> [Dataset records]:
+===+

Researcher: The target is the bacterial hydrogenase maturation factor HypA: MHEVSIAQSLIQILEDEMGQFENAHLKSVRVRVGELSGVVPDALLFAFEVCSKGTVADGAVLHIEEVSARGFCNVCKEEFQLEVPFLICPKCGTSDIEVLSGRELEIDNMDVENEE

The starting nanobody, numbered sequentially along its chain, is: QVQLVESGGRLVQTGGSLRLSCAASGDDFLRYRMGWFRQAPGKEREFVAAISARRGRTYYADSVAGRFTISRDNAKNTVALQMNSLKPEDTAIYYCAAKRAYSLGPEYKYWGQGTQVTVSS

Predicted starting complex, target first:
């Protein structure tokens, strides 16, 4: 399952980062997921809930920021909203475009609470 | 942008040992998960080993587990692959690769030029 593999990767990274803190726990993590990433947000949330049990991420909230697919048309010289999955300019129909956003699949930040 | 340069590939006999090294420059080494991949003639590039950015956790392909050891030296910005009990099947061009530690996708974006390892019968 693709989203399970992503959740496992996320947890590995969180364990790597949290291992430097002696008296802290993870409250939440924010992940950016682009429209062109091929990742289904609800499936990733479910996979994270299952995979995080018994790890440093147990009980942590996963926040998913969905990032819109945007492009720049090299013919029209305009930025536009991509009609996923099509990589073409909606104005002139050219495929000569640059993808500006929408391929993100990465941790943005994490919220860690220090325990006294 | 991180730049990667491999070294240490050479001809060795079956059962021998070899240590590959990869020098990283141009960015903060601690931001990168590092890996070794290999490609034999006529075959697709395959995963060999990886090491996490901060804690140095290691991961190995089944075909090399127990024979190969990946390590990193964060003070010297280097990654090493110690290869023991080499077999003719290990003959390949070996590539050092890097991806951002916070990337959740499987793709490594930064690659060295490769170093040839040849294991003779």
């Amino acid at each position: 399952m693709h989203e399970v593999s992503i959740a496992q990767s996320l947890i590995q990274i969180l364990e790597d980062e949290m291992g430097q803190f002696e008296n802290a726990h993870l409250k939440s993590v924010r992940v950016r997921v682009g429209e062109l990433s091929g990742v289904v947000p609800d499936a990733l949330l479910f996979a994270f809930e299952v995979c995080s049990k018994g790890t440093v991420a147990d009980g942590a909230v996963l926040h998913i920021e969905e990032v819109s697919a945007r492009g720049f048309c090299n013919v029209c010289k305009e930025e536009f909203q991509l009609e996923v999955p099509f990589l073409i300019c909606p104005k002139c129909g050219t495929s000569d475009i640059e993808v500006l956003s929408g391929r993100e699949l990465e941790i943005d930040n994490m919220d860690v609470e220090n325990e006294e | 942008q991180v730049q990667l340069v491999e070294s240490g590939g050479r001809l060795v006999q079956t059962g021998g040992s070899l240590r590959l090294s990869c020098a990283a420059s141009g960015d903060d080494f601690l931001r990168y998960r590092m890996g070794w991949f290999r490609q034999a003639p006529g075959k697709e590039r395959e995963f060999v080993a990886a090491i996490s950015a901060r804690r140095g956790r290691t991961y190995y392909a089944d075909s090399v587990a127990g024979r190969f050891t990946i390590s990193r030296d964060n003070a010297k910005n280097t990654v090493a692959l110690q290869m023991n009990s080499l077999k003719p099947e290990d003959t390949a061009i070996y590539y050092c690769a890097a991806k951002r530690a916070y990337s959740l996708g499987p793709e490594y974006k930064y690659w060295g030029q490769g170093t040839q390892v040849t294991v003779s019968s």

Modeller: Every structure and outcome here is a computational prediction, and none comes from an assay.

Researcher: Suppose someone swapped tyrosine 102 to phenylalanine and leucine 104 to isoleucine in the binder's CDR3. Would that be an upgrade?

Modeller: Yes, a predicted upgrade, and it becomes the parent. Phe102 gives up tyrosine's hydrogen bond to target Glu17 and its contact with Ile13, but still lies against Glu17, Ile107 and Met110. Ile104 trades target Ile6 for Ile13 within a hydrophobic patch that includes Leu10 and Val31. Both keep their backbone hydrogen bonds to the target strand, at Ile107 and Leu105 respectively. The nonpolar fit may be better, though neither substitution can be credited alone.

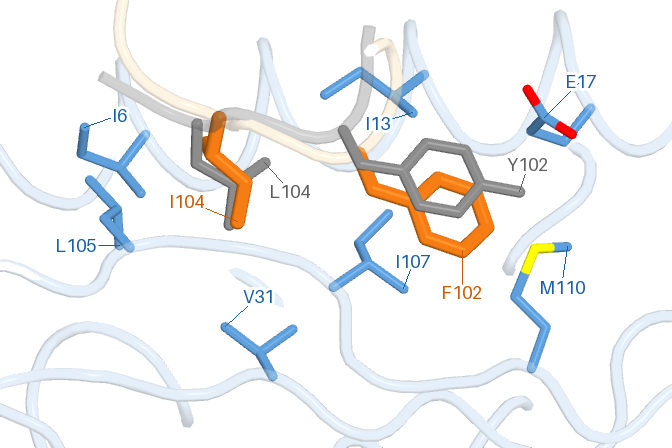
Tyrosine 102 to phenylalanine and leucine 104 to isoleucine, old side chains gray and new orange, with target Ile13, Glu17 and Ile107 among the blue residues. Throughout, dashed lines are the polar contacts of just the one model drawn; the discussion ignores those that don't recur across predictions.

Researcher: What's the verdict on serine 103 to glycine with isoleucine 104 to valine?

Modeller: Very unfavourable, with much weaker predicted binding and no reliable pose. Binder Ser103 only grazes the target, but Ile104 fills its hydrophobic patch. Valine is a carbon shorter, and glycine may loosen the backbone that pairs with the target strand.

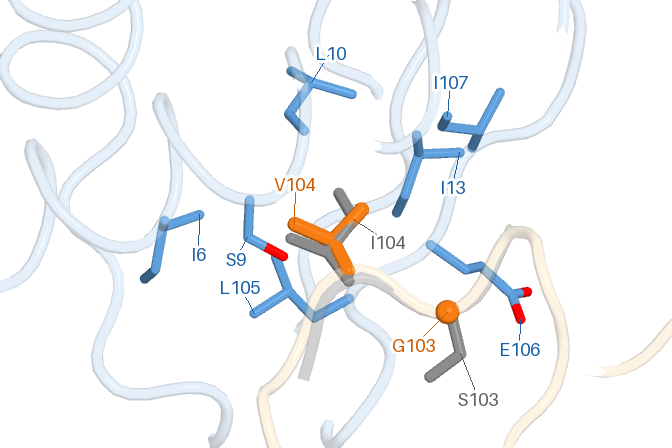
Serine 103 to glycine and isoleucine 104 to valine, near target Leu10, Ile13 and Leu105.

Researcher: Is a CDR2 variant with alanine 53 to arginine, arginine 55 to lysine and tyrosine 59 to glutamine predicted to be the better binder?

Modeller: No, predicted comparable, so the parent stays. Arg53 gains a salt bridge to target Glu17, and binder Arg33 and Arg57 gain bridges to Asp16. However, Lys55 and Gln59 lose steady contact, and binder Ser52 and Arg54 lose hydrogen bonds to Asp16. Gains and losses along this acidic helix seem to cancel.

+===+

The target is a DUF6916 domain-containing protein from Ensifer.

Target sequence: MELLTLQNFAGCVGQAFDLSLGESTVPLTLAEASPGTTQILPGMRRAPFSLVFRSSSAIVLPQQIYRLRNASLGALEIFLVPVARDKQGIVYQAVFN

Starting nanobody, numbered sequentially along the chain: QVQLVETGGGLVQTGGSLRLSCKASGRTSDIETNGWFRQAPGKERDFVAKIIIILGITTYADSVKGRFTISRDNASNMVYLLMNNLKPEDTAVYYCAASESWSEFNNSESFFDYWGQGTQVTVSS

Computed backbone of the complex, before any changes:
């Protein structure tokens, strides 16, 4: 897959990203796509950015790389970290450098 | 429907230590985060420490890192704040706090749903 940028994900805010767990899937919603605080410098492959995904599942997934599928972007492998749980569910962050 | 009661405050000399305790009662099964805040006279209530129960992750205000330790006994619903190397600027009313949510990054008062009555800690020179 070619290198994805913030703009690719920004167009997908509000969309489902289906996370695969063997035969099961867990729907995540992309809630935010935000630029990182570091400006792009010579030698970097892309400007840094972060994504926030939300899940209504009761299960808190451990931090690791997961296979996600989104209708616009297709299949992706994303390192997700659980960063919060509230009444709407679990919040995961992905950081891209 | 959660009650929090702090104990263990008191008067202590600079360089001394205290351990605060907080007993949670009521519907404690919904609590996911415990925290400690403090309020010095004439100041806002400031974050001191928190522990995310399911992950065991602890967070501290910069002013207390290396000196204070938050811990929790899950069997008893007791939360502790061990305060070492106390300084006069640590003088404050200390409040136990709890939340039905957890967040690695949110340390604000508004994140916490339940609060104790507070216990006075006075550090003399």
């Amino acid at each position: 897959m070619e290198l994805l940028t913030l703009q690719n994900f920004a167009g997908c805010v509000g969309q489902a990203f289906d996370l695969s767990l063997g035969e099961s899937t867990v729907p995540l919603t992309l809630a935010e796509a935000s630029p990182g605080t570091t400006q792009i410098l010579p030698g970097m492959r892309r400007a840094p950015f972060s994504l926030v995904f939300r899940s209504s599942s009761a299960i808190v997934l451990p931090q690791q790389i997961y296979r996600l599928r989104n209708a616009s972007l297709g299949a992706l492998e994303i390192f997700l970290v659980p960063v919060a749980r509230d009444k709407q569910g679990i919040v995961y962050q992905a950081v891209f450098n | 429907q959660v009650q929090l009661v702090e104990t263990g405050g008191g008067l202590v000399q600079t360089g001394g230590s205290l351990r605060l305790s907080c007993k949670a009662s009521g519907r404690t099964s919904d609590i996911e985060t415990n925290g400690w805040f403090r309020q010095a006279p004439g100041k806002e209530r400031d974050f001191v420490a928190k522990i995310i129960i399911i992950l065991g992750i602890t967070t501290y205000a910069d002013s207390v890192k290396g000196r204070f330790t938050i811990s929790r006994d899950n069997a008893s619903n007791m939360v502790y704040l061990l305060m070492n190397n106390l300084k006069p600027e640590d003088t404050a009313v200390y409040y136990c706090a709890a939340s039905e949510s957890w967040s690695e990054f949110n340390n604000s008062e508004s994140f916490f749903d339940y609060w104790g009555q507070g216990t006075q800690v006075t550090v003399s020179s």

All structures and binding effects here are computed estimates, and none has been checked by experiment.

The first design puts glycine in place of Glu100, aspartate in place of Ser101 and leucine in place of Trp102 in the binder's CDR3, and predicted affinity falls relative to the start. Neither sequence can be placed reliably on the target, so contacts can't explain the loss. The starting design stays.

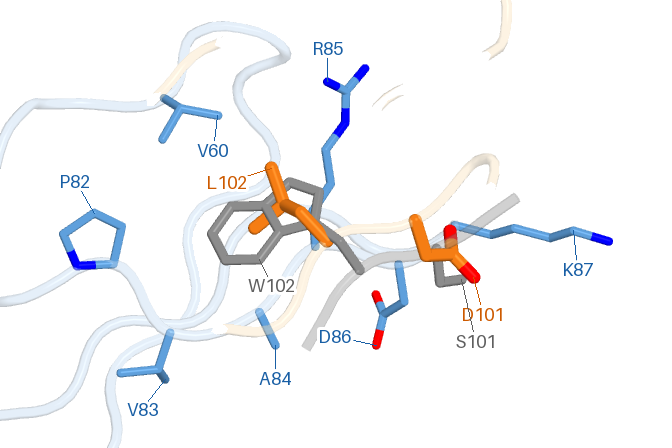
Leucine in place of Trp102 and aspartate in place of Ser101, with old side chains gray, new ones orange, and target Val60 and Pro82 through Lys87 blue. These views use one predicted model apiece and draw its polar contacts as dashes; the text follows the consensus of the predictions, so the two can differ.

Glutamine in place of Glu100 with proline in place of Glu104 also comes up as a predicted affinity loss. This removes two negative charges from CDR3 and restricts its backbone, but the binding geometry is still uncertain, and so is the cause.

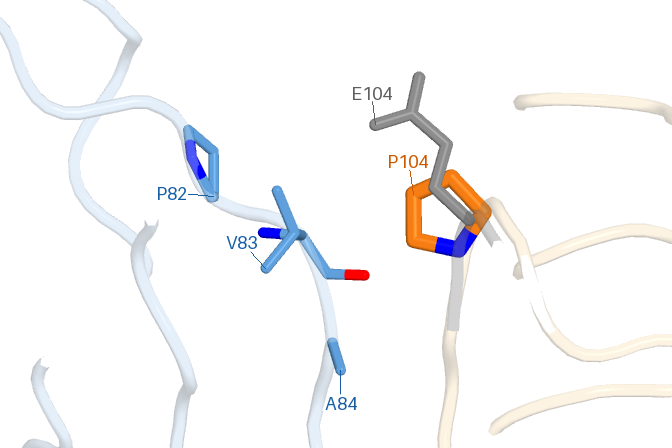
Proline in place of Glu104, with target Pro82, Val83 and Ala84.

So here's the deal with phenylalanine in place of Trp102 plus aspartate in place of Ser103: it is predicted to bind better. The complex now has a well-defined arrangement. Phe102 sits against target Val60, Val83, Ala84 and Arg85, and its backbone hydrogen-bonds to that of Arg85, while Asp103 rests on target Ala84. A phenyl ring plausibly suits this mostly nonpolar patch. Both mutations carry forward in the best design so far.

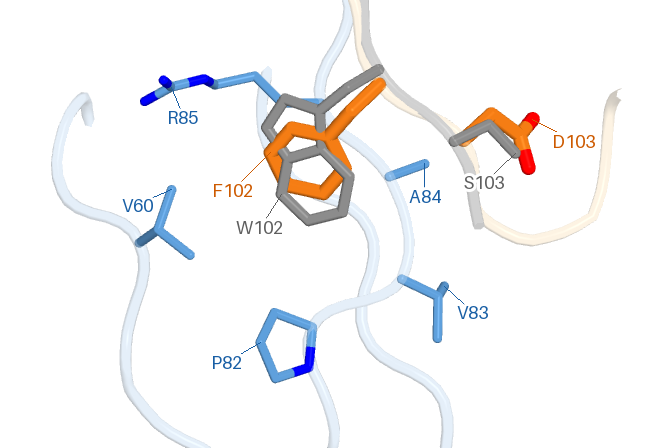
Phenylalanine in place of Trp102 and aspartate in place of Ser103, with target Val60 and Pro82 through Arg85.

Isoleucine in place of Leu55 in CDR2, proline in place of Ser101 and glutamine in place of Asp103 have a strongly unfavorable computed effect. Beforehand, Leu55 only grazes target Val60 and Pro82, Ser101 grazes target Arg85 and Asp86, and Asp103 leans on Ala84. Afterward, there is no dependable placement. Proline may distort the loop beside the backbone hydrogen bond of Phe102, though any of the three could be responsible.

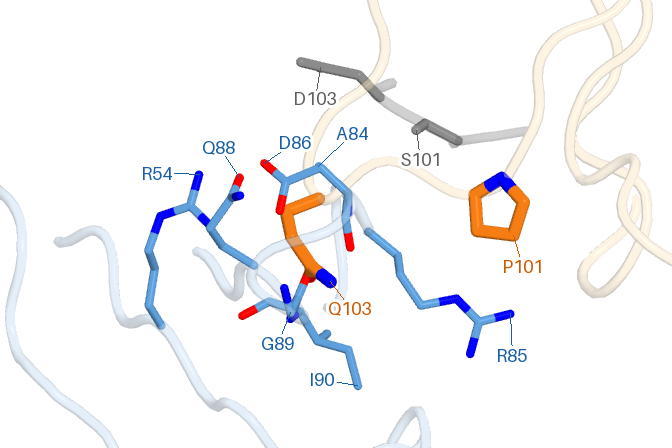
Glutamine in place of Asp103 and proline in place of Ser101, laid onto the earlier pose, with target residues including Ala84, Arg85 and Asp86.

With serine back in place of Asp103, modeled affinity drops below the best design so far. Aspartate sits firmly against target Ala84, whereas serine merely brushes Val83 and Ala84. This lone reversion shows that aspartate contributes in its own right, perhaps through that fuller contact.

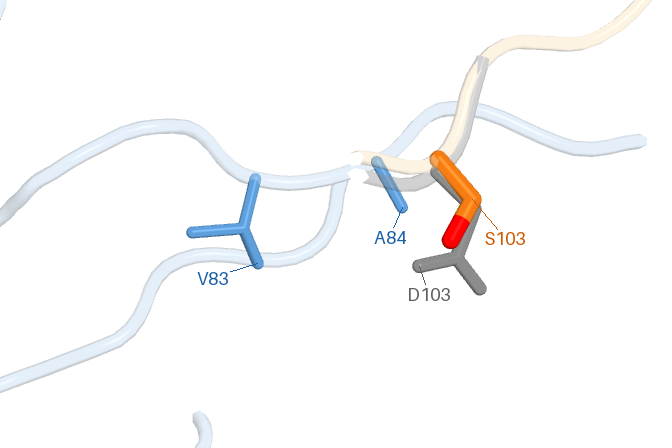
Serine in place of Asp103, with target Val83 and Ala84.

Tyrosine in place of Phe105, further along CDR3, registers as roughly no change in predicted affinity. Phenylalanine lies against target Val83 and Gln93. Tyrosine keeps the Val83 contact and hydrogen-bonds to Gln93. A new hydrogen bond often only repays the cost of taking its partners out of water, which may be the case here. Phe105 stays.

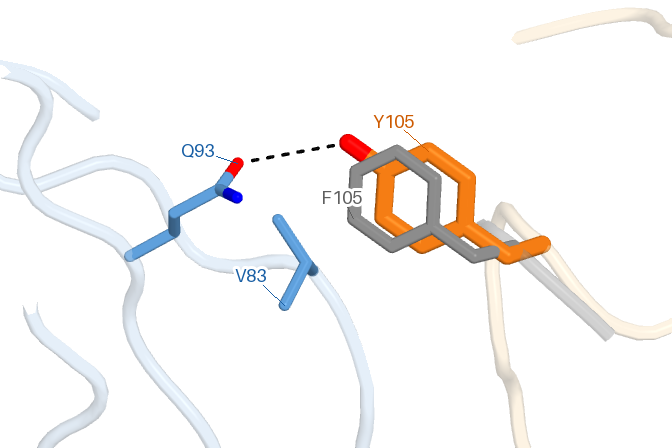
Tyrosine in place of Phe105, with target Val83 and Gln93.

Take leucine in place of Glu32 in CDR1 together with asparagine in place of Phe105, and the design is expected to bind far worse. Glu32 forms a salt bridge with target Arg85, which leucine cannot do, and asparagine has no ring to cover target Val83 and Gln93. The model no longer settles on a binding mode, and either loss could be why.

+===+

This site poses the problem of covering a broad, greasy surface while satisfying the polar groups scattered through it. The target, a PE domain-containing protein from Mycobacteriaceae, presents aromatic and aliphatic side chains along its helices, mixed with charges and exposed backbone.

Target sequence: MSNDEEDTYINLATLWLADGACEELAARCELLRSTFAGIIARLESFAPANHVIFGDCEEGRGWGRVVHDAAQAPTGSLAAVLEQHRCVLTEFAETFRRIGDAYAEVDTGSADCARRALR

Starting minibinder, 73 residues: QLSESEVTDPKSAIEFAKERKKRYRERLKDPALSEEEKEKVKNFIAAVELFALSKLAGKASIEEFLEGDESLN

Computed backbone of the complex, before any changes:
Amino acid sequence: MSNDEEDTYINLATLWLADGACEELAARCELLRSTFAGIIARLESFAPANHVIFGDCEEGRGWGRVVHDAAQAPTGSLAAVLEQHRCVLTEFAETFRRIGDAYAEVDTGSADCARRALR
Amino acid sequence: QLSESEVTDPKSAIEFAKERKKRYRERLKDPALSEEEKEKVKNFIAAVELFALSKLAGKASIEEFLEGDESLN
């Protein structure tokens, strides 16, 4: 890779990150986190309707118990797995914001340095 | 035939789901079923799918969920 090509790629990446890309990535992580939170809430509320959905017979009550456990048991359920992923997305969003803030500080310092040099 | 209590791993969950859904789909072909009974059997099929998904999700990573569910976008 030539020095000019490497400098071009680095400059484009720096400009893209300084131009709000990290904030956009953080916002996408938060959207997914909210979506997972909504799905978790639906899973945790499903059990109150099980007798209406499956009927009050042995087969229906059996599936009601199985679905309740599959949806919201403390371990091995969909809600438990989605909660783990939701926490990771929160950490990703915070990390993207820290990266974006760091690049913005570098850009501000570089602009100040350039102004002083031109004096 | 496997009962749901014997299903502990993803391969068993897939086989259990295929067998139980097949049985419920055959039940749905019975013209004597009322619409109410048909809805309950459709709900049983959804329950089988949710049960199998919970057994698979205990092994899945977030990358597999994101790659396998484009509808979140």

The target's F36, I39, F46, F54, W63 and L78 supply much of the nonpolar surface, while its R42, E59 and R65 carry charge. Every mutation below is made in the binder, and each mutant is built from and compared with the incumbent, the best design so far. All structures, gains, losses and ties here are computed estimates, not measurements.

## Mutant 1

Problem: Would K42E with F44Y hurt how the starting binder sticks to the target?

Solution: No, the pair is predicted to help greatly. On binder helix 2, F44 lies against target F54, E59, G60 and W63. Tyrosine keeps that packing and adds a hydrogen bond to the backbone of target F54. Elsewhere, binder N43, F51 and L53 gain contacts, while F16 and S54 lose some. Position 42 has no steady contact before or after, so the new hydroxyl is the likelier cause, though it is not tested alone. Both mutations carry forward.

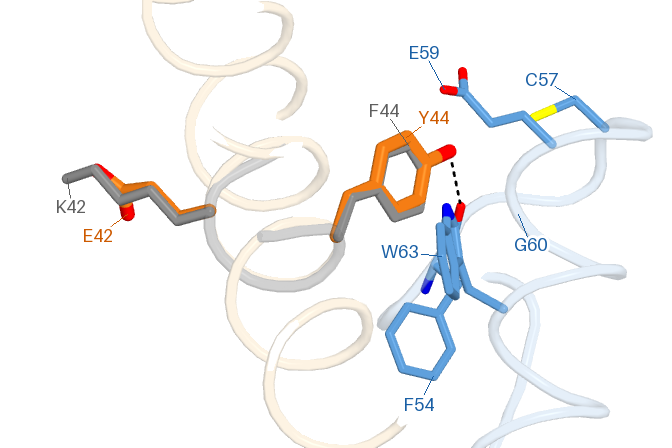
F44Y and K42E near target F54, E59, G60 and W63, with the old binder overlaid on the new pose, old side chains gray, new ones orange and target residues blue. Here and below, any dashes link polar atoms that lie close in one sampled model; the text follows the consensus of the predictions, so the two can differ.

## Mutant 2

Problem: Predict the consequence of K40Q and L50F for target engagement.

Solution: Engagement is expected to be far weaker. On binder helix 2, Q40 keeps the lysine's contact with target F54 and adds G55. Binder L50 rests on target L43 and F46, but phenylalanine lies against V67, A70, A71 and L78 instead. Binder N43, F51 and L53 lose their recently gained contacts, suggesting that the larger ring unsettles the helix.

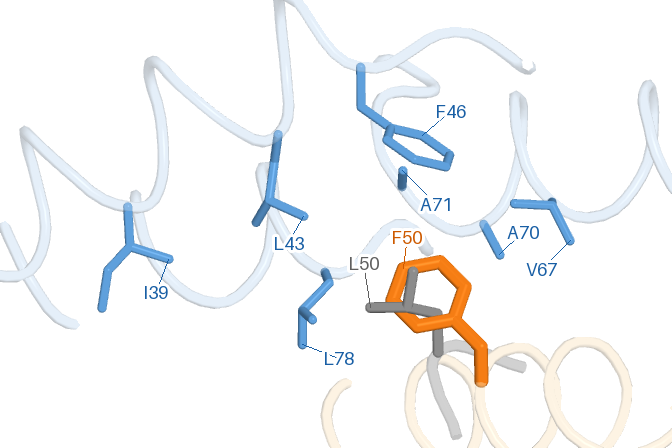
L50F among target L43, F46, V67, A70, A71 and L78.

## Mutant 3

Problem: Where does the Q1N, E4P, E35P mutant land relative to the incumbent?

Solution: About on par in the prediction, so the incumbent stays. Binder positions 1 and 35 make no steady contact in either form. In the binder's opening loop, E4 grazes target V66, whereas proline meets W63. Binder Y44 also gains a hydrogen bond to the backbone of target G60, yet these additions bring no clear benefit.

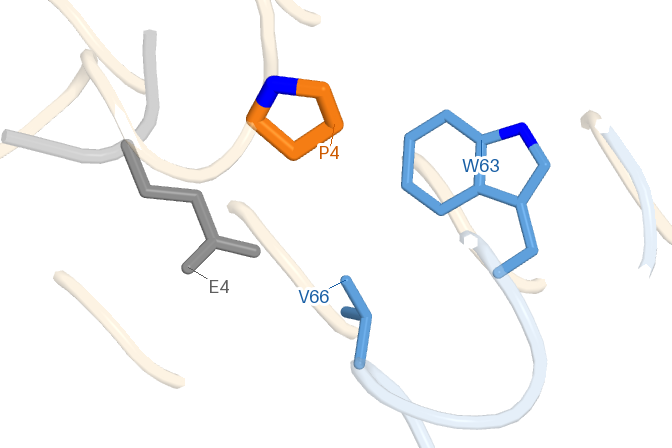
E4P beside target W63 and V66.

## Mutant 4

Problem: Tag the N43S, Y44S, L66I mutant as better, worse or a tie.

+===+

> [Problem statement]: Above are some entries; copy exactly the lines from the line with "Modeller: Every structure" through the line with "Modeller: No, predicted", both included, but none of the pictures.

> [The completed task]:
Modeller: Every structure and outcome here is a computational prediction, and none comes from an assay.

Researcher: Suppose someone swapped tyrosine 102 to phenylalanine and leucine 104 to isoleucine in the binder's CDR3. Would that be an upgrade?

Modeller: Yes, a predicted upgrade, and it becomes the parent. Phe102 gives up tyrosine's hydrogen bond to target Glu17 and its contact with Ile13, but still lies against Glu17, Ile107 and Met110. Ile104 trades target Ile6 for Ile13 within a hydrophobic patch that includes Leu10 and Val31. Both keep their backbone hydrogen bonds to the target strand, at Ile107 and Leu105 respectively. The nonpolar fit may be better, though neither substitution can be credited alone.

Tyrosine 102 to phenylalanine and leucine 104 to isoleucine, old side chains gray and new orange, with target Ile13, Glu17 and Ile107 among the blue residues. Throughout, dashed lines are the polar contacts of just the one model drawn; the discussion ignores those that don't recur across predictions.

Researcher: What's the verdict on serine 103 to glycine with isoleucine 104 to valine?

Modeller: Very unfavourable, with much weaker predicted binding and no reliable pose. Binder Ser103 only grazes the target, but Ile104 fills its hydrophobic patch. Valine is a carbon shorter, and glycine may loosen the backbone that pairs with the target strand.

Serine 103 to glycine and isoleucine 104 to valine, near target Leu10, Ile13 and Leu105.

Researcher: Is a CDR2 variant with alanine 53 to arginine, arginine 55 to lysine and tyrosine 59 to glutamine predicted to be the better binder?

Modeller: No, predicted comparable, so the parent stays. Arg53 gains a salt bridge to target Glu17, and binder Arg33 and Arg57 gain bridges to Asp16. However, Lys55 and Gln59 lose steady contact, and binder Ser52 and Arg54 lose hydrogen bonds to Asp16. Gains and losses along this acidic helix seem to cancel.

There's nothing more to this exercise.